Prove by contradiction and set $r^2+c^2=\left(\frac{p}{q}\right)^2$ with $p,q \in \mathbb{Z}^+$ and $\gcd{(p,q)}=1$. It follows that $r^2 \in \mathbb{Q}$, but $r = \frac{-ar^2-c}{b}$ so $r \in \mathbb{Q}$. Set $r = \frac{m}{n}$ with $m,n \in \mathbb{Z}^+$ and $\gcd{(m,n)}=1$. We now have $\sqrt{\left(\frac{m}{n}\right)^2 + c^2} = \frac{p}{q}$, so $\frac{\sqrt{m^2+c^2n^2}}{n} = \frac{p}{q}$. Since $\gcd{(m^2+c^2n^2,n)} = \gcd{(m^2,n)}=1$, both fractions are irreducible, and $n=q$. Now \[\frac{p}{n} = \sqrt{r^2+c^2} = \sqrt{r^2 + (-ar^2-br)^2} = \frac{m}{n}\sqrt{1+\left(\frac{am}{n}+b\right)^2}\] So $m\sqrt{n^2+(am+bn)^2}=pn \in \mathbb{Z}$. $n^2+(am+bn)^2$ is an integer, so $\sqrt{n^2+(am+bn)^2}$ is either an integer or irrational; it cannot be the latter. Thus \[n|m\sqrt{n^2+(am+bn)^2} \Longrightarrow n|\sqrt{n^2+(am+bn)^2} \Longrightarrow n^2|(am+bn)^2 \Longrightarrow n|a\] Let $ny = a$, $y \in \mathbb{Z}$; then $m\sqrt{1+(my+b)^2}=p$. $\sqrt{1+(my+b)^2}$ must be an integer, but the only two perfect squares that are 1 apart are 0 and 1. Then $m=p$, so $\frac{p}{q}=\frac{m}{n}=r$ and $\sqrt{r^2+c^2}=r$, contradicting the fact that $c \neq 0$.

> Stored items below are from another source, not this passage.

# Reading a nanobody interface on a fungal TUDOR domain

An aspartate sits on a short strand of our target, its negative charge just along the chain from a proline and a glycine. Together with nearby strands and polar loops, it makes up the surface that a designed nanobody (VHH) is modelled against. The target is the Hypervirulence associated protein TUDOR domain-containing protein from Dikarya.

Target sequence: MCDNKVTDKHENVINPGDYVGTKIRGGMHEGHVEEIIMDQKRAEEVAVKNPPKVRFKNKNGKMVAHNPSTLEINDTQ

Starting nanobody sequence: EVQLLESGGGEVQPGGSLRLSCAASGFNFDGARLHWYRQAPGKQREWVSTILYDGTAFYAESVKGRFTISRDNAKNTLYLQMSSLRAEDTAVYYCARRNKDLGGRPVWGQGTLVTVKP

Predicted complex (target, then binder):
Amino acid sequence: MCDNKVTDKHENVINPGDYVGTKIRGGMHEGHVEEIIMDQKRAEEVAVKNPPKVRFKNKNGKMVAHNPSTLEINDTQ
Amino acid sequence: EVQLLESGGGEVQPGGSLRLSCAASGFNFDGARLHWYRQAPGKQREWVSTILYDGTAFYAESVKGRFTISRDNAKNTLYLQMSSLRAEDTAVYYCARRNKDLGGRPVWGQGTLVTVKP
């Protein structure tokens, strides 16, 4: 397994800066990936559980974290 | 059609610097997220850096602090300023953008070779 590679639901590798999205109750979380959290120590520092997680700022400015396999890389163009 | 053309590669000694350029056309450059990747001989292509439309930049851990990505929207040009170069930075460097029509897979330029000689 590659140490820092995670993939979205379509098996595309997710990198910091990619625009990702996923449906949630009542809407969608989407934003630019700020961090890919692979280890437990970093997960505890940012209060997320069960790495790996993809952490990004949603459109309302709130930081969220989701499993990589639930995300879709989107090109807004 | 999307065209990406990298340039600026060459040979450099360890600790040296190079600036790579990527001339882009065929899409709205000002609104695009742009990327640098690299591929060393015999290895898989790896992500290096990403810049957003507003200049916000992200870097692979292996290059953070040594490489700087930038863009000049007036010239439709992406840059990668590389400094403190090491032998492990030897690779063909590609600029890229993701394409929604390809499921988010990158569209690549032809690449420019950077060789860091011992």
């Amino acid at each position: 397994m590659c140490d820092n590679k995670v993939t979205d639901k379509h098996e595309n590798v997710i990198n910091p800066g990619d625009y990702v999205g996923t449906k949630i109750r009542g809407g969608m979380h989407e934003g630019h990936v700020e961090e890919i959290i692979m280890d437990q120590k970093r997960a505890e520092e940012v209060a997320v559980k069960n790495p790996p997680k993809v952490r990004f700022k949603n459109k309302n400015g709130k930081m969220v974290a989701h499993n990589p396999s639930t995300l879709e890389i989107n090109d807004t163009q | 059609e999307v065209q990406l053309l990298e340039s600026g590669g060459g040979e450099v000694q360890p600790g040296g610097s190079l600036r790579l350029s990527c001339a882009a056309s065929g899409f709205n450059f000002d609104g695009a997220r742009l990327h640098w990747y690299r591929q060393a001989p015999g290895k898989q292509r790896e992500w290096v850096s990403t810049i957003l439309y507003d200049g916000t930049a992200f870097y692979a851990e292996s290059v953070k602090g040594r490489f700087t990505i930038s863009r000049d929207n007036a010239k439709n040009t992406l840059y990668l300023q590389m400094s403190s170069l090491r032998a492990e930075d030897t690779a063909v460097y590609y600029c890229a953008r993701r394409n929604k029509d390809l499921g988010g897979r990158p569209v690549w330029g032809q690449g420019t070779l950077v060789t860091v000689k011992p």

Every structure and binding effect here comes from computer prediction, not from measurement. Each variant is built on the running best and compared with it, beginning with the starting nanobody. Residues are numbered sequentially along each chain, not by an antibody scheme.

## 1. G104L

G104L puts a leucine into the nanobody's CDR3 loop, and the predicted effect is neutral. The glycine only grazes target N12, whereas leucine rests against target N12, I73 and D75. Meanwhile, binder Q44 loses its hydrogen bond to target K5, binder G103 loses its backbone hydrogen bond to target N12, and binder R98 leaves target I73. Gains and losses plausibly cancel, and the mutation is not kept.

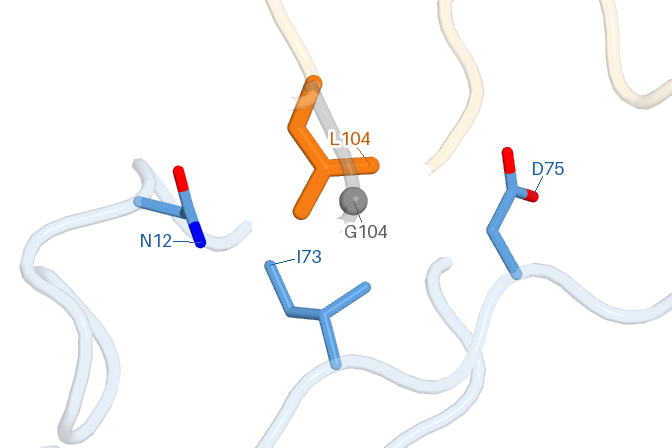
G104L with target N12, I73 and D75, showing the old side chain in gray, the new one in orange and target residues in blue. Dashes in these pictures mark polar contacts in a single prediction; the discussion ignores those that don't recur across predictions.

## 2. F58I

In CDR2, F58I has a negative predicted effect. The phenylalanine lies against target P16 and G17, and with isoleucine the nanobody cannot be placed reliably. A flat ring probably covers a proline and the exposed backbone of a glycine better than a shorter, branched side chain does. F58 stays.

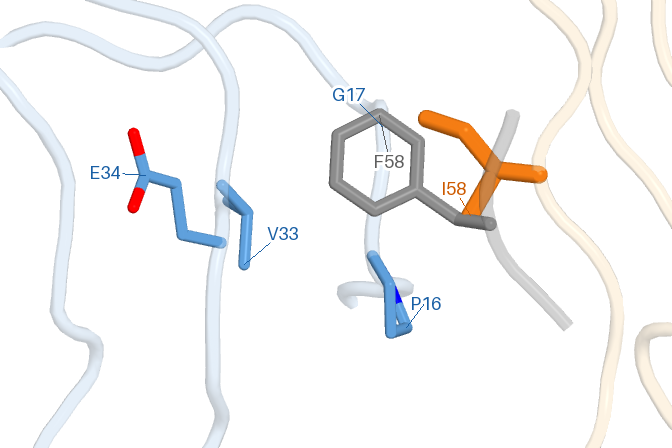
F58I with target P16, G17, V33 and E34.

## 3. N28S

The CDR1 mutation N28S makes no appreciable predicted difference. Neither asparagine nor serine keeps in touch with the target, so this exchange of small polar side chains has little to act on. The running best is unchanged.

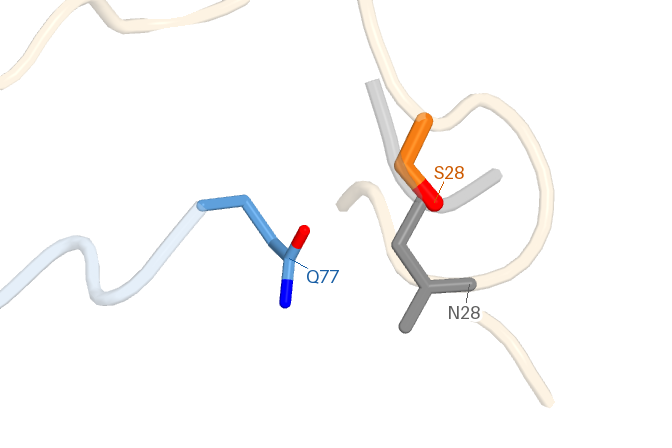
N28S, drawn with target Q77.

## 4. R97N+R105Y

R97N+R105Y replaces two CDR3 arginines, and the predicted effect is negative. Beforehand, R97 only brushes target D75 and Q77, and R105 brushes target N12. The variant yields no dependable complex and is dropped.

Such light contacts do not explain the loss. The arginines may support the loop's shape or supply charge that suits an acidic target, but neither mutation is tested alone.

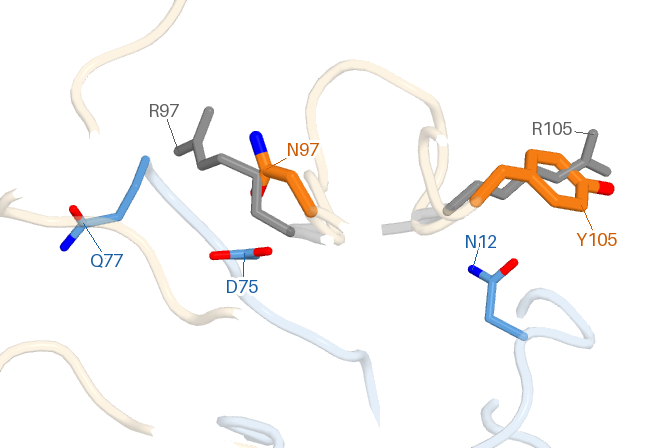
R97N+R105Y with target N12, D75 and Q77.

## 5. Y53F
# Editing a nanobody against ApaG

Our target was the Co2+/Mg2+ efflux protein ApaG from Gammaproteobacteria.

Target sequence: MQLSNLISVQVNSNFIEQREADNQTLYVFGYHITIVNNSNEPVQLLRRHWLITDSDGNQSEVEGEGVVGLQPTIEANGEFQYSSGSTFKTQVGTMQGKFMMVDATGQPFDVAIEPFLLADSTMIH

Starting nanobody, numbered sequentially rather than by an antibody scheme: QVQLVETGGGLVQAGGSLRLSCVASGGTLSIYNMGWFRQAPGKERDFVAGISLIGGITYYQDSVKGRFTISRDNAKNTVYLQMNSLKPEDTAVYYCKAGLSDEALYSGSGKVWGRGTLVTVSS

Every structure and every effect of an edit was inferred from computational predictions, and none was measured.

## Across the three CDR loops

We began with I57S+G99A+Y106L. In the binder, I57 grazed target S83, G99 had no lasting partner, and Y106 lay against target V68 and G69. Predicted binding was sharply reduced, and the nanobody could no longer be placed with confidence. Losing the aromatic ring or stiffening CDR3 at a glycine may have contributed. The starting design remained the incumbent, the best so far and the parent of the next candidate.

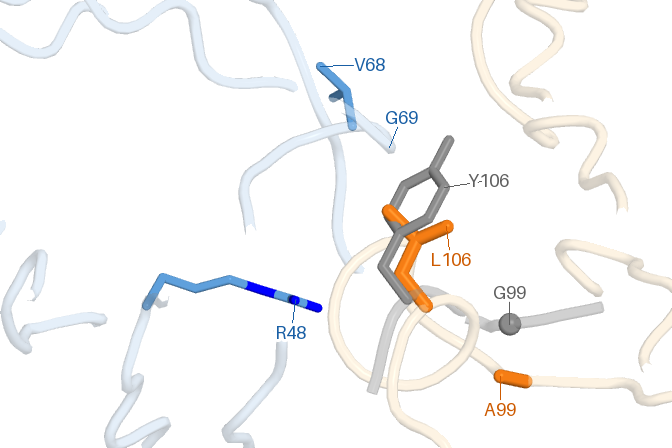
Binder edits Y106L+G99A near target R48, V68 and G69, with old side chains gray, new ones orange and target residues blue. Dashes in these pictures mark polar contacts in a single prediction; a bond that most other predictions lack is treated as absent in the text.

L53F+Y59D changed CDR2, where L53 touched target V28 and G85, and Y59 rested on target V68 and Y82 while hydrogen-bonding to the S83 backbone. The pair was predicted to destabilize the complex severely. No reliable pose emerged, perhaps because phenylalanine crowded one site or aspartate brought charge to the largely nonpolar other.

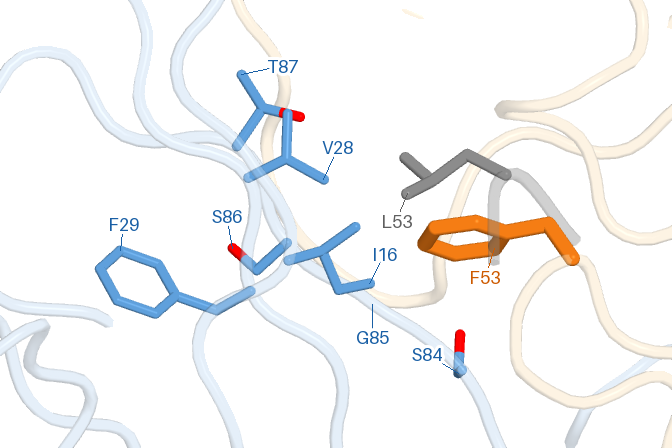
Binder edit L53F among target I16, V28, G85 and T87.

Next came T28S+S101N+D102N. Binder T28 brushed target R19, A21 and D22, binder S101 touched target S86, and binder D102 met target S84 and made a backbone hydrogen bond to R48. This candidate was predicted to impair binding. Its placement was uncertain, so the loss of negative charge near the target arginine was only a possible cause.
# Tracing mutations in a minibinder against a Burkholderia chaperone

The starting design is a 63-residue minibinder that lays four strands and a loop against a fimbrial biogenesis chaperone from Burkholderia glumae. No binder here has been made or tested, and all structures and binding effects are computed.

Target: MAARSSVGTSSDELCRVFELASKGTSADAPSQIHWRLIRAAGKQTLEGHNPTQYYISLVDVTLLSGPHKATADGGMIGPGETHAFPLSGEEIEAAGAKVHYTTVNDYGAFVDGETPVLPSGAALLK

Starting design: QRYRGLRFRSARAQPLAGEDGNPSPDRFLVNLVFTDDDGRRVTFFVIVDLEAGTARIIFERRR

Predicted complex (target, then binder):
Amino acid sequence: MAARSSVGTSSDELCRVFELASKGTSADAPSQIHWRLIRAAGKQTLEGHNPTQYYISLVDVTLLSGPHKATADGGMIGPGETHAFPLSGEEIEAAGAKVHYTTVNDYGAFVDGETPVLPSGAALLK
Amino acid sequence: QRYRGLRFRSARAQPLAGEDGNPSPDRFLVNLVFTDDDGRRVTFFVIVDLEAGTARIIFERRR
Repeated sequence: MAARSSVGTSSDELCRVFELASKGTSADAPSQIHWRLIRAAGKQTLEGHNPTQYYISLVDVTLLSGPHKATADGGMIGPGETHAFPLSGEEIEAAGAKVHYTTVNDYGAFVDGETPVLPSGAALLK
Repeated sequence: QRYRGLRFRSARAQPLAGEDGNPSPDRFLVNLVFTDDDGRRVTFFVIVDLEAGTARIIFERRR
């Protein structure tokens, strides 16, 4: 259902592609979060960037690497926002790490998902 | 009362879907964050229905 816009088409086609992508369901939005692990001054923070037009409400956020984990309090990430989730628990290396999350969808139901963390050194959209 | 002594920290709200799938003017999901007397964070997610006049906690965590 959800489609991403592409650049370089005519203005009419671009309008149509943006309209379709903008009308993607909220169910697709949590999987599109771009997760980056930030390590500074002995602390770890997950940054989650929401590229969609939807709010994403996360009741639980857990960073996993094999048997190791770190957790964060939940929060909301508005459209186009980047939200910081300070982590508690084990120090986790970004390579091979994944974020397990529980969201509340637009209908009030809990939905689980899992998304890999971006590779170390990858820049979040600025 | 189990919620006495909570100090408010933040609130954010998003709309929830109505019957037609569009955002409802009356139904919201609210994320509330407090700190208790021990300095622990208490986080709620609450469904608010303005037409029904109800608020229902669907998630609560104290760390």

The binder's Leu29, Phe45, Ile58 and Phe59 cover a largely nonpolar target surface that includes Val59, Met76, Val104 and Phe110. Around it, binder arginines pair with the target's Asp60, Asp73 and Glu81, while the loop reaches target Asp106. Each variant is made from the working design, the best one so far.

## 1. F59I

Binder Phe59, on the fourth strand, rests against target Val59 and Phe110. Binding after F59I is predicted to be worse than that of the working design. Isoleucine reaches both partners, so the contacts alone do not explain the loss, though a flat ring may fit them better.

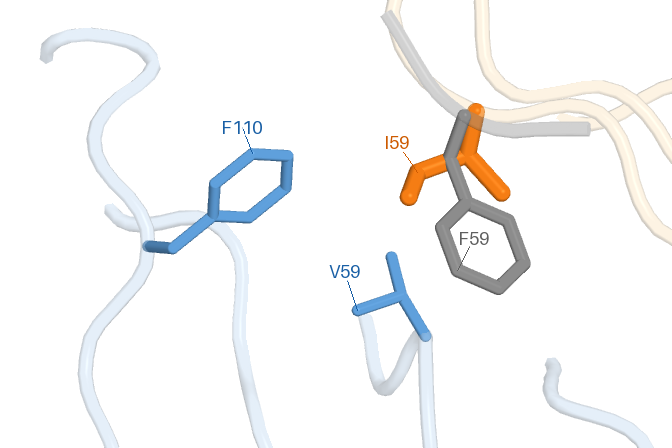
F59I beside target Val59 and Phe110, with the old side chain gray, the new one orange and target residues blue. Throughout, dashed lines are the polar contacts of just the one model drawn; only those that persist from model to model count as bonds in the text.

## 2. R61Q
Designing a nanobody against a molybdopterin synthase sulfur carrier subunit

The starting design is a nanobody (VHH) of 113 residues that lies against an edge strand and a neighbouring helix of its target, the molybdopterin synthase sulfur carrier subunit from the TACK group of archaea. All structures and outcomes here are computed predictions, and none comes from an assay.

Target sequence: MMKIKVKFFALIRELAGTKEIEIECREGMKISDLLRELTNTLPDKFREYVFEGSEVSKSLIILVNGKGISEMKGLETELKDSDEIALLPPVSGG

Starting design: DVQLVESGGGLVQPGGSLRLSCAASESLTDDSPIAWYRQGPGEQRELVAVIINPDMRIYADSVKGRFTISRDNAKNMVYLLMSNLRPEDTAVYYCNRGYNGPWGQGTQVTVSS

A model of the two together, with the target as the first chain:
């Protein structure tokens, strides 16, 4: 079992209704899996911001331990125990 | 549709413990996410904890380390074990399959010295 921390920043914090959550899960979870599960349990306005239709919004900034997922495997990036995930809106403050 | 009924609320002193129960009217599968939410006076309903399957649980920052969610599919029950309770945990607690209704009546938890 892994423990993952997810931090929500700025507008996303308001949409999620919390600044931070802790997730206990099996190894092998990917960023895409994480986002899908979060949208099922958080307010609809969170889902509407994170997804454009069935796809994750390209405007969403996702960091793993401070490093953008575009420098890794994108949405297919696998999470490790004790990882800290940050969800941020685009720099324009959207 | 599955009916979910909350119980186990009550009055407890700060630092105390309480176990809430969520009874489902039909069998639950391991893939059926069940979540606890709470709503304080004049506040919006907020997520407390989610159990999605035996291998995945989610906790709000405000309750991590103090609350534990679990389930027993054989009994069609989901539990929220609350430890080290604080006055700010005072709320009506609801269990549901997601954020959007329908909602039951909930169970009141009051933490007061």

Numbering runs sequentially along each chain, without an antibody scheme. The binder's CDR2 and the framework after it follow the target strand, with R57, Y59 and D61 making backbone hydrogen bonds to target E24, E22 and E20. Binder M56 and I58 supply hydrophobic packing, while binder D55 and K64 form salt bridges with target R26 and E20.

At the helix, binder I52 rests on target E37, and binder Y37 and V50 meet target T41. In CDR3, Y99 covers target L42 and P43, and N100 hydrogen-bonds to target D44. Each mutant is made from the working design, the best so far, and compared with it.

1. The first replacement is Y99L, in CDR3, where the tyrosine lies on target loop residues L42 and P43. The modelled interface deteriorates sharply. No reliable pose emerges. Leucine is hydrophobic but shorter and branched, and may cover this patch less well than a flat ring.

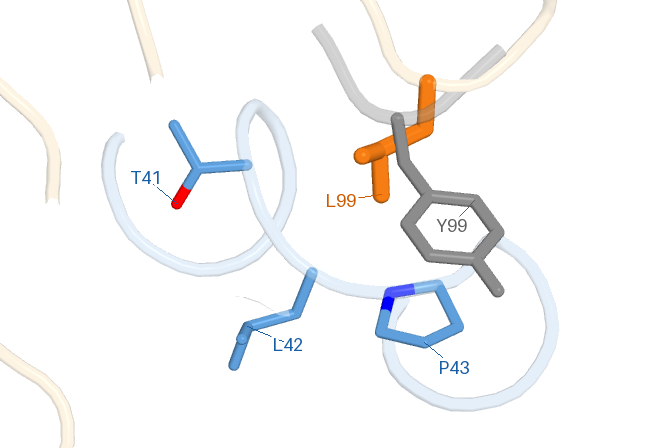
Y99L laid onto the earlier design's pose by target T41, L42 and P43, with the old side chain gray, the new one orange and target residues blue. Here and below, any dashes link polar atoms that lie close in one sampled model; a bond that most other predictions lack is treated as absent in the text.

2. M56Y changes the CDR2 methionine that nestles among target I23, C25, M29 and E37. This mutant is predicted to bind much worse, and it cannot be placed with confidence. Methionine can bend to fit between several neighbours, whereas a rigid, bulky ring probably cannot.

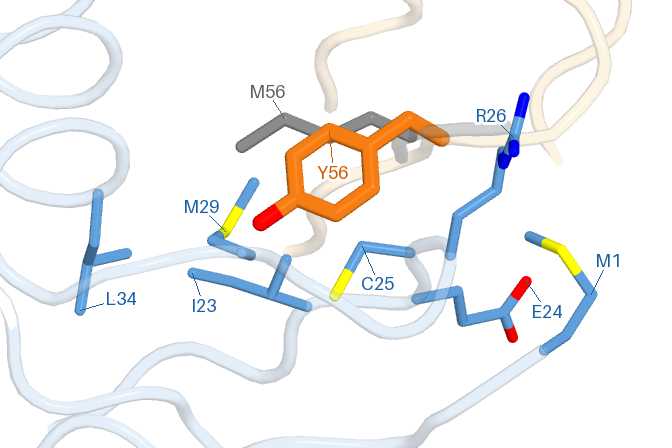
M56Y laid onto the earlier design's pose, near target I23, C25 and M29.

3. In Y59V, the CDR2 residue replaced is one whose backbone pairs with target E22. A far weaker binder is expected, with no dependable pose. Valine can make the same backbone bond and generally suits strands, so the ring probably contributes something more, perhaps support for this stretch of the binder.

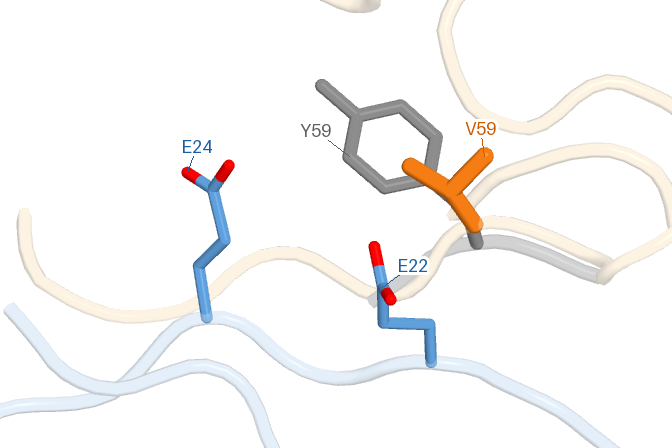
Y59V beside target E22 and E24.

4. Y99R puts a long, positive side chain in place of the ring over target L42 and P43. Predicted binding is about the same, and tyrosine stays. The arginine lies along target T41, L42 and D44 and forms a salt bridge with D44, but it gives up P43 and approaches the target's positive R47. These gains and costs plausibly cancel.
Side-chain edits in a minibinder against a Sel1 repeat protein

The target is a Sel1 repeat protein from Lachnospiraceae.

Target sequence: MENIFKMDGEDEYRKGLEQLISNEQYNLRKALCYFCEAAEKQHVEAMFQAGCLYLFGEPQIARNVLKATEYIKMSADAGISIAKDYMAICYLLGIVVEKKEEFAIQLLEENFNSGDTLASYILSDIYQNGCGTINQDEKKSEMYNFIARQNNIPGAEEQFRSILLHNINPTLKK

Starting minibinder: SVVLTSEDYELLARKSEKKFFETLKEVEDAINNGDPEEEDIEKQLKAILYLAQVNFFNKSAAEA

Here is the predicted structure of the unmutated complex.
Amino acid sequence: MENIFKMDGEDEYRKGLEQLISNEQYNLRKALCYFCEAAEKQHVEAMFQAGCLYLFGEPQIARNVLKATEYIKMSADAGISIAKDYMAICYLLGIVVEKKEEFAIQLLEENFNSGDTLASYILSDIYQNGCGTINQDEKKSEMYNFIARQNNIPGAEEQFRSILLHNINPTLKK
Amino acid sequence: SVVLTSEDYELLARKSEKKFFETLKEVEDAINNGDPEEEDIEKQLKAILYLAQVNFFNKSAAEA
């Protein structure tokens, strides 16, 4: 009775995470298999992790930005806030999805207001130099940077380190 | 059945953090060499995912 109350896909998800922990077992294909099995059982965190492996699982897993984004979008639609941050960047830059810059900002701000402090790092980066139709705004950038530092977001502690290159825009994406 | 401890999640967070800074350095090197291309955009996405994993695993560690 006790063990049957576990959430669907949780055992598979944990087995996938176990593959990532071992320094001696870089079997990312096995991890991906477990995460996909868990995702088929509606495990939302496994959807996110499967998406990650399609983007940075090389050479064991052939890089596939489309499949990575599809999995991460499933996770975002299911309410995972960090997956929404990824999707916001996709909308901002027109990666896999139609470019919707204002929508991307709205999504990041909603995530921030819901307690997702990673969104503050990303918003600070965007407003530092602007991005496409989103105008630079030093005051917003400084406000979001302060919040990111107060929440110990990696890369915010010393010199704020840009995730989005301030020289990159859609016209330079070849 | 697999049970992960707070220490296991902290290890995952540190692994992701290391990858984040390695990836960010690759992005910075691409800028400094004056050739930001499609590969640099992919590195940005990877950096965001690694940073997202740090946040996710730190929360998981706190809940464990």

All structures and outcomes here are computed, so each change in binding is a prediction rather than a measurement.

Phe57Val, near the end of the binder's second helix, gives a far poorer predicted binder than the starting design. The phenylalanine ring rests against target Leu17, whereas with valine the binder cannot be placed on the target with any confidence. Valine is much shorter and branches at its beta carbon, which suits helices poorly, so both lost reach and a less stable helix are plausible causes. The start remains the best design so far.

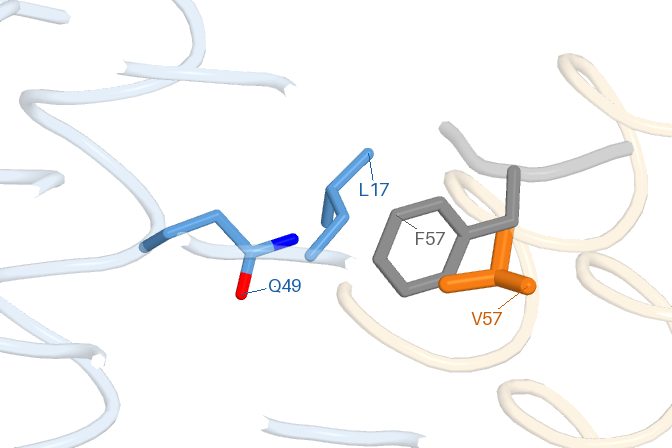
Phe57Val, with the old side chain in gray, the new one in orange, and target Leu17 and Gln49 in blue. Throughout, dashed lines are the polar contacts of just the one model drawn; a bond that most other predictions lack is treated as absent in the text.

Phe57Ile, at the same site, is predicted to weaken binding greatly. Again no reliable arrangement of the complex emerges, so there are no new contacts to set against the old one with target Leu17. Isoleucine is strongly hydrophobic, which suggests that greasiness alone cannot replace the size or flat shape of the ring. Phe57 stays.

Assume $\sqrt{r^2+c^2} \in \mathbb{Q}$. When $b=0$, we have $r = \sqrt{-\frac{c}{a}}$, so $a$ and $c$ are of opposite sign. We know \[ \sqrt{r^2+c^2} = \sqrt{c^2-\frac{c}{a}} = \frac{1}{a}\sqrt{a^2c^2-ac} \in \mathbb{Q}\] It follows that $a^2c^2-ac$ must be a perfect square. But $a^2c^2-ac$ is in between $(ac-1)^2$ and $(ac)^2$ with equality holding if either $ac=0$ or $ac=1$. The former cannot be true, as specified in the problem, and the latter cannot be true because $a$ and $c$ are of opposite sign.